All Models Are Useful: Bayesian Ensembling for Robust High-Resolution COVID-19 Forecasting
Speaker: Aniruddha Adiga, Research Scientist within the Network Systems Science and Advanced Computing division at the University of Virginia's Biocomplexity Institute
Abstract: Timely, high-resolution forecasts of infectious disease incidence are useful for policymakers in deciding intervention measures and estimating healthcare resource burden. Although multiple methods have been explored for this task, their performance has varied across space and time due to noisy data and the inherent dynamic nature of the pandemic. In this talk, we discuss our efforts towards forecasting COVID-19 confirmed cases which have continued to serve local, state, and multinational health agencies for over a year. We present a forecasting pipeline that incorporates probabilistic forecasts from multiple statistical, machine-learning, and mechanistic methods through a Bayesian ensembling scheme and can produce forecasts at different resolutions: county, state, and national level. In terms of forecast evaluation, while showing that the Bayesian ensemble is at least as good as the individual methods, we also show that each individual method contributes significantly to different spatial regions and time points. We compare our model's performance with other similar models being integrated into the CDC-initiated COVID-19 Forecast Hub. In addition, we have developed a public-access interactive dashboard for visualizing and evaluating our model forecasts and will discuss some of its functionalities.
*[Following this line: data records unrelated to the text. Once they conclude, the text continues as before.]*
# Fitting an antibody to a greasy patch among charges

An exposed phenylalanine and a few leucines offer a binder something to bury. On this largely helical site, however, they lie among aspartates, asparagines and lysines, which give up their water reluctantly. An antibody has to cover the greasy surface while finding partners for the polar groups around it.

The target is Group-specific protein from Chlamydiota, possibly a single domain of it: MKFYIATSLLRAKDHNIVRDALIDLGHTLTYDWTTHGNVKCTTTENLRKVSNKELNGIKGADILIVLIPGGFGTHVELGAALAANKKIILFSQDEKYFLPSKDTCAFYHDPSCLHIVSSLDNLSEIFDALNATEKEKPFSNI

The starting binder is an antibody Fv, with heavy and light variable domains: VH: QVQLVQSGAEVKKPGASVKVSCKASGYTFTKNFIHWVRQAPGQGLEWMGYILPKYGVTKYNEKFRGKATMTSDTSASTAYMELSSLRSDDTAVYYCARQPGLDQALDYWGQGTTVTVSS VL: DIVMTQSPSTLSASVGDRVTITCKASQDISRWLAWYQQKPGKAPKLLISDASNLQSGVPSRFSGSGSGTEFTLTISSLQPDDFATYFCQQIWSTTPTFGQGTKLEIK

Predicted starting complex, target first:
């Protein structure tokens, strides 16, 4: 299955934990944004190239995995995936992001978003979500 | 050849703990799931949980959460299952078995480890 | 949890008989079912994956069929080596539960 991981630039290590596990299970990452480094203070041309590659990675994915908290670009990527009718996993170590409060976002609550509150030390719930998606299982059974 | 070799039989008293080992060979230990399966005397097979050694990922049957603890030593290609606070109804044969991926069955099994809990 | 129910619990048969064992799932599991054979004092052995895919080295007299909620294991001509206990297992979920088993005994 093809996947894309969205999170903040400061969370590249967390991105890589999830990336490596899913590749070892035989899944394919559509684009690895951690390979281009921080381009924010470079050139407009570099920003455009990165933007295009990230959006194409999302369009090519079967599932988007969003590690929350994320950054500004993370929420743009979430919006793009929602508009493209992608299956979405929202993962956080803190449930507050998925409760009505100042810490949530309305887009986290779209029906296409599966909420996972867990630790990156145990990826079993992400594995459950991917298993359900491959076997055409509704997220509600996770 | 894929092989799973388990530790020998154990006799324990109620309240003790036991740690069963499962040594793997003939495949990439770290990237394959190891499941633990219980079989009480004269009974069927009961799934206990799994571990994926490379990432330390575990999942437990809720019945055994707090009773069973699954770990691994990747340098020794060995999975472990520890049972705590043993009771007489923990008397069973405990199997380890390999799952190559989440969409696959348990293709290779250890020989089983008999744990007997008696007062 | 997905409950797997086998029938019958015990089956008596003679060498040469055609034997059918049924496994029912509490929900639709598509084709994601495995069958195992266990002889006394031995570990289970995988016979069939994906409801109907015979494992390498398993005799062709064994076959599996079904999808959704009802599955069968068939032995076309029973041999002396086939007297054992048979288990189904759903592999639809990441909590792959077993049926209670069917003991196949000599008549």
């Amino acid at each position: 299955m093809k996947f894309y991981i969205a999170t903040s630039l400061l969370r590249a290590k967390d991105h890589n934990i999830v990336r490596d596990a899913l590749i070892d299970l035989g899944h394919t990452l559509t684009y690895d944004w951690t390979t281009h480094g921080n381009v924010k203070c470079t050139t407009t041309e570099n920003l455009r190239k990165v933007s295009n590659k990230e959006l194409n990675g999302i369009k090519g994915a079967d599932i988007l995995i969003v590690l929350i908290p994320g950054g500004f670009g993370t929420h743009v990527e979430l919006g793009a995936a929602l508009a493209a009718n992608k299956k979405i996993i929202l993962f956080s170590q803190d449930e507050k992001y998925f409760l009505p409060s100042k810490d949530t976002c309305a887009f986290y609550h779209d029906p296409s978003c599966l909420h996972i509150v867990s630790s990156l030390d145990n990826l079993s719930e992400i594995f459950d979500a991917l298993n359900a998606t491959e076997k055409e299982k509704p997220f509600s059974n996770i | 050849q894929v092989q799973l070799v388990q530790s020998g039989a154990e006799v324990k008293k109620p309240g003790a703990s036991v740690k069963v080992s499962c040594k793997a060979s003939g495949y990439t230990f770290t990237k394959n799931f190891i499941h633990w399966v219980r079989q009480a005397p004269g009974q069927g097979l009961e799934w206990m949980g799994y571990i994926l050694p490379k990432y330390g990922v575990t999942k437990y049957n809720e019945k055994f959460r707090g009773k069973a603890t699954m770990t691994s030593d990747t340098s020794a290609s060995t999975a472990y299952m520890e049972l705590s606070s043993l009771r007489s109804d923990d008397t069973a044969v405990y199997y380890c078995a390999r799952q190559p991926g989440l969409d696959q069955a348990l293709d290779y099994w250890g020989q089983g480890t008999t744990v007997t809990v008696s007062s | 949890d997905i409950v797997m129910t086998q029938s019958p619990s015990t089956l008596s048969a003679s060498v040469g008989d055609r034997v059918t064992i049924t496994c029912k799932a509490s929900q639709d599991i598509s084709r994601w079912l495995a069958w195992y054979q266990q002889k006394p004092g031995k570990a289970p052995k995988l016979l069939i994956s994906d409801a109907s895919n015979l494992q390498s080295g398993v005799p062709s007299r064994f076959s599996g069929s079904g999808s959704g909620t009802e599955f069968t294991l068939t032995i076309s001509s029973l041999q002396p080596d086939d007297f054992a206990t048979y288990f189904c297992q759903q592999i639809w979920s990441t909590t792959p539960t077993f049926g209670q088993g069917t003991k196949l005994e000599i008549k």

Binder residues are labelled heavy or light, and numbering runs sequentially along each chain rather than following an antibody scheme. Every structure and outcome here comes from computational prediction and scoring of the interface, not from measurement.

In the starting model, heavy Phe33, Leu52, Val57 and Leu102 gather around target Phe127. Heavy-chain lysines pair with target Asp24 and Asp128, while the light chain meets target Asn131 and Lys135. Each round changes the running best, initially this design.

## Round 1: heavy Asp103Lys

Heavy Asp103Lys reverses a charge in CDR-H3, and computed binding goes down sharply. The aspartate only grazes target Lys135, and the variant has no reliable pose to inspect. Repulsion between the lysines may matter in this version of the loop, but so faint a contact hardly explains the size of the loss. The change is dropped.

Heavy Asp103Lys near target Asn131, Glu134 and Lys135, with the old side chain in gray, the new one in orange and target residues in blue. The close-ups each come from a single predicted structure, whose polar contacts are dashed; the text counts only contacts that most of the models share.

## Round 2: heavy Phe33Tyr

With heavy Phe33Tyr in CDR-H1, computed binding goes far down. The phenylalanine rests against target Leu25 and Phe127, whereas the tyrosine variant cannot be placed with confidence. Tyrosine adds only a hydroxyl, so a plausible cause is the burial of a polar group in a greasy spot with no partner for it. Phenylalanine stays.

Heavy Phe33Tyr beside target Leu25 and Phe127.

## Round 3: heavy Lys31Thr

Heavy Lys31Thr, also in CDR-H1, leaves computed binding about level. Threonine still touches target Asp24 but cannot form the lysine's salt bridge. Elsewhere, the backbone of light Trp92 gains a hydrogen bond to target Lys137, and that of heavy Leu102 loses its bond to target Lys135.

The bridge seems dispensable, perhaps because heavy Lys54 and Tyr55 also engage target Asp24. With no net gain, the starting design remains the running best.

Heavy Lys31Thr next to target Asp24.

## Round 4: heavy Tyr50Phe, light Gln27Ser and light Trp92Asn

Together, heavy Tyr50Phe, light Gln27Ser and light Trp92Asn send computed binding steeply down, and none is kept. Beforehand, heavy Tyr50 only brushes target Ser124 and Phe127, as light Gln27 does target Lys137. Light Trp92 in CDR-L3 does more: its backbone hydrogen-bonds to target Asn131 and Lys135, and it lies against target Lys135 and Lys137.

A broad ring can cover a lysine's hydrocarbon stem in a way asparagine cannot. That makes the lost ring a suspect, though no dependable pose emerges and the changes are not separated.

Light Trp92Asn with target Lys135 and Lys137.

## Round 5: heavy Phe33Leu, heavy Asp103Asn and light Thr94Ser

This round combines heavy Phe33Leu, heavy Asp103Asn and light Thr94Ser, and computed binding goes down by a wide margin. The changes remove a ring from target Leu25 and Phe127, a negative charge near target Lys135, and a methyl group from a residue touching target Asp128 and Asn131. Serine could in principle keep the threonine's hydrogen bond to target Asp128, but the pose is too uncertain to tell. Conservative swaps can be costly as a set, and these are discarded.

Bio: Aniruddha Adiga is a Research Scientist at the NSSAC Division of the Biocomplexity Institute and Initiative, UVA. He completed his Ph.D. from the Department of Electrical Engineering, Indian Institute of Science (IISc), Bangalore, India, and has held the position of Postdoctoral fellow at IISC, North Carolina State University, and UVA. His research areas include signal processing, machine learning, data mining, forecasting, and big data analysis. At NSSAC, his primary focus has been the analysis and development of forecasting systems for epidemiological signals such as influenza-like illness and COVID-19 using auxiliary data sources.